Hey, thanks for the info, Sparky. What the hell, it's Ms. Hupkalesky's money...
Rachel Anne (now Rachel Anne Blochman)sent me a nice e-mail, and asked me to forward her opinion of it all, to wit: "Some people have a hell of a lot more money than brains."D
Clement Greenberg had this to say about "The Sticky Twig Man":
"Meanwhile, south of here, through the darkest wilds of a state known as New Jersey, two women have transposed the simple act of windfall branch gathering into an important new aesthetic, socially and historically speaking. Without attempting to justify their trangression of traditional plastic arts or for that matter horticulture, the Misses O'Donnel and Greenberg (no relation) have juxtaposed their endemic rejection of the bourgeois gallery system with a playful yet detached ideological struggle against said system. Unpropitiously situated in the City of Brotherly Love, they have maintained a high level of idiosyncratic flexibility in their presentation of a heuristic class struggle in the tensegrity enhanced form of "bundle o'sticks."

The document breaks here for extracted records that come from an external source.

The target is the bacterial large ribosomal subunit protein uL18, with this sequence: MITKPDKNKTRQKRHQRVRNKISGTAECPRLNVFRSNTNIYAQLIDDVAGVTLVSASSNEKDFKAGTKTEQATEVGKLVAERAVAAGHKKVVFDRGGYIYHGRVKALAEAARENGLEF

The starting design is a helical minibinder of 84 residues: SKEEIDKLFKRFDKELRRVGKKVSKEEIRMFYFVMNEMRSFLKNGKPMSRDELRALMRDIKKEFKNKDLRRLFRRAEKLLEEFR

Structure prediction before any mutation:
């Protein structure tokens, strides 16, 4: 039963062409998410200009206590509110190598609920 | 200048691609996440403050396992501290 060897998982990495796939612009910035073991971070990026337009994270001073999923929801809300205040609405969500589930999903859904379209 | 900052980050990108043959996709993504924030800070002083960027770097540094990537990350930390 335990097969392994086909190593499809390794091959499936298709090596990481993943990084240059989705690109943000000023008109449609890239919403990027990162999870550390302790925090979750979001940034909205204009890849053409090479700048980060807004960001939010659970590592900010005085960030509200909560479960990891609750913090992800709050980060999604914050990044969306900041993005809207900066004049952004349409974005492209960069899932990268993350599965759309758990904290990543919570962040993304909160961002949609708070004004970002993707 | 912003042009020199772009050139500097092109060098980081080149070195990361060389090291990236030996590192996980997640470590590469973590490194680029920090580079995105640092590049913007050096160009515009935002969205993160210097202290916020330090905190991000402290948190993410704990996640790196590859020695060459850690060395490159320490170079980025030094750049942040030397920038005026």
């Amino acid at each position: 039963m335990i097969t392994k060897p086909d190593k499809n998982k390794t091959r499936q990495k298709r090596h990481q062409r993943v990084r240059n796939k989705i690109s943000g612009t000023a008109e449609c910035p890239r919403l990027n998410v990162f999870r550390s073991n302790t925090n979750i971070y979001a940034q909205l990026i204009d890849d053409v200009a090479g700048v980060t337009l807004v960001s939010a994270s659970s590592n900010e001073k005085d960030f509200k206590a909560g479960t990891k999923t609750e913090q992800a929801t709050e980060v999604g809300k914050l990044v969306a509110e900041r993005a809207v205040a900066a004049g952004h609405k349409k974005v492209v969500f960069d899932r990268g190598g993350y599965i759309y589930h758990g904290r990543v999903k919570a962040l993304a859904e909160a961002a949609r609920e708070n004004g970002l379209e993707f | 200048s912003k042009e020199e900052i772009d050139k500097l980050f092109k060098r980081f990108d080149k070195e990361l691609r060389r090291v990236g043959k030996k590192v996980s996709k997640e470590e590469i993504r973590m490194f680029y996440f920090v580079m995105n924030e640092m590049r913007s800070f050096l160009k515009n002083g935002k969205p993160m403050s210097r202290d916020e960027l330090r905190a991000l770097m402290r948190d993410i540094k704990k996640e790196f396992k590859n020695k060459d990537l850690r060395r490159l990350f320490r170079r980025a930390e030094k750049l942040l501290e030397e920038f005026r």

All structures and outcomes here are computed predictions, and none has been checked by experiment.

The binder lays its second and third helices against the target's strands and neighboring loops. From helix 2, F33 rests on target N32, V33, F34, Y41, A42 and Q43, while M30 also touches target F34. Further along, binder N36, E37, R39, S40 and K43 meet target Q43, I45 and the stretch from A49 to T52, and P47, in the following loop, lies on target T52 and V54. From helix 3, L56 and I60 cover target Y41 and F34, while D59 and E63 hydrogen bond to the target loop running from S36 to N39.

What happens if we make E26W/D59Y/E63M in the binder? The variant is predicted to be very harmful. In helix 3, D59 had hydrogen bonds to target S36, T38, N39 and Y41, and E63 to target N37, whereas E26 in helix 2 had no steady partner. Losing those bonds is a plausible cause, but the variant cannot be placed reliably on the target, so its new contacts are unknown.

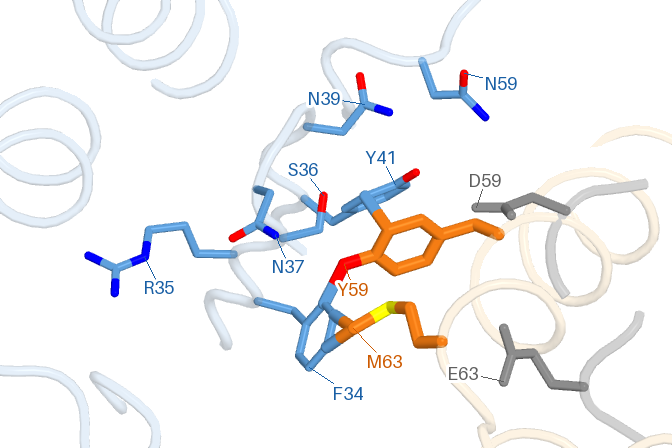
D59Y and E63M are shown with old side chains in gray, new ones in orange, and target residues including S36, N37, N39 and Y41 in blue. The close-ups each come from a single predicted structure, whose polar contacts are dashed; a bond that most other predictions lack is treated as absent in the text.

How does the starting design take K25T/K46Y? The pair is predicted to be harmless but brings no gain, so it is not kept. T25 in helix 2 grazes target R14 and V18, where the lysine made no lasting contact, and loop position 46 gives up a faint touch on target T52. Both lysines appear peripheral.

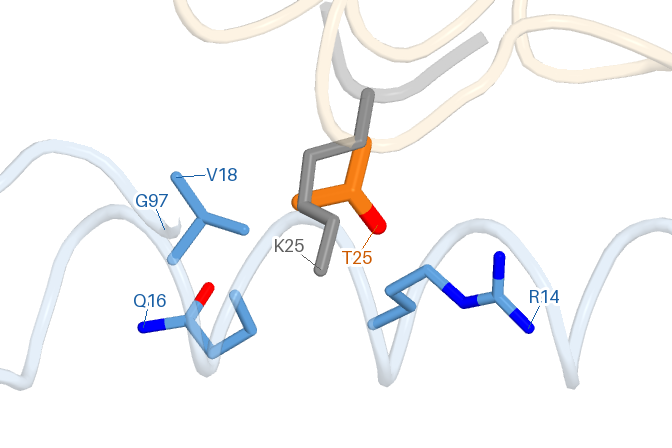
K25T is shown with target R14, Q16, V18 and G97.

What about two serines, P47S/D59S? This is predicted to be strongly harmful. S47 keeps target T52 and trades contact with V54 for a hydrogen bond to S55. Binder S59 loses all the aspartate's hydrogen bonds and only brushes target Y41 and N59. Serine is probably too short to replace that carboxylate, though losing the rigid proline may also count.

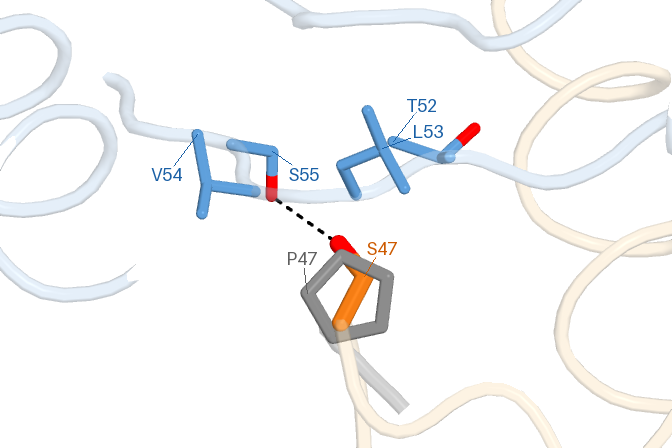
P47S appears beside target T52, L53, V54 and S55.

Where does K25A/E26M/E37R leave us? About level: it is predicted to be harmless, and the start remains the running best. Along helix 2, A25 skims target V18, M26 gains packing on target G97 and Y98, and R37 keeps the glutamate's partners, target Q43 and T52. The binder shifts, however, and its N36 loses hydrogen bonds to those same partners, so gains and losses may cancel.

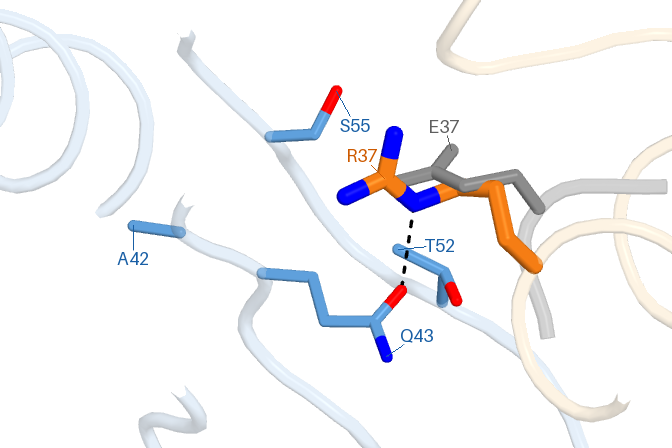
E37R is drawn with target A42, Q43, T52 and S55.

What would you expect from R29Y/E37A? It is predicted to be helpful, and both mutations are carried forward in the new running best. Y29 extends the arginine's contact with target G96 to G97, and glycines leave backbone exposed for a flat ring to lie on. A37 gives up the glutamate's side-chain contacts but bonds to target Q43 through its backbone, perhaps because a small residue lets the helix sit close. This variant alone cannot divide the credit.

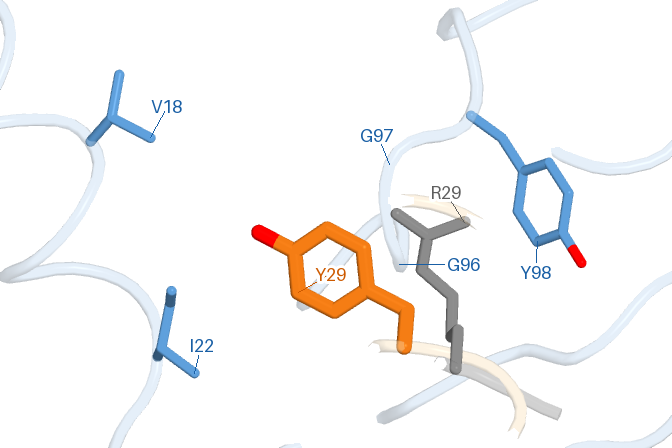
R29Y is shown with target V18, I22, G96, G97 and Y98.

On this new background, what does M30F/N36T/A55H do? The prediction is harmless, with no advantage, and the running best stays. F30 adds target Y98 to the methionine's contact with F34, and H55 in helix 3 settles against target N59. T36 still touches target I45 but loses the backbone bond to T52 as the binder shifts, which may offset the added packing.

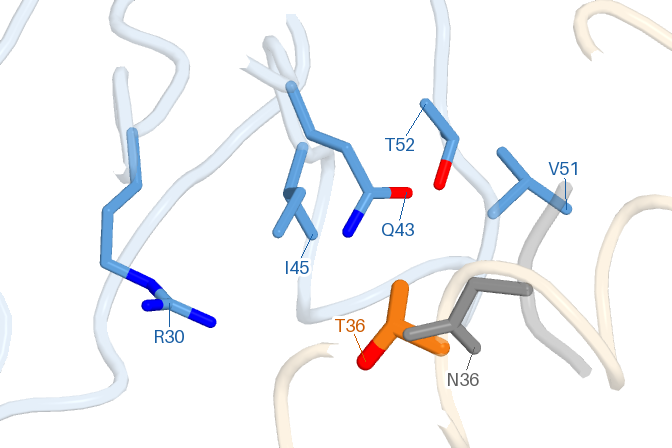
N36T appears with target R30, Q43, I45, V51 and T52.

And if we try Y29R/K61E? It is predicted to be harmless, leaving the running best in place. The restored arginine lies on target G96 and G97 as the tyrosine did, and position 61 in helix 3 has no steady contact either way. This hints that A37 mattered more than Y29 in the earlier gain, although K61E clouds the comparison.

Clement Greenberg "got it".
Maybe I'm thinking of another "The Sticky Twig Man" but could it be that Ms. Hupkalesky had second thoughts or perhaps an inspiration or even a really good proposal before the piteous dismantling?
I have a lingering memory of "The Sticky Twig Man" greeting one and all to MOMA's second floor. During the sixties "The Sticky Twig Man" probably often occurred often as both artistic inspiration and promise of resin-rich smoking enjoyment.
I was planning to peep into the museums sometime this weekend so I'll be reporting back.
We eagerly await your report, Kathleen!
Thanks, Anon, and I hope you visit often!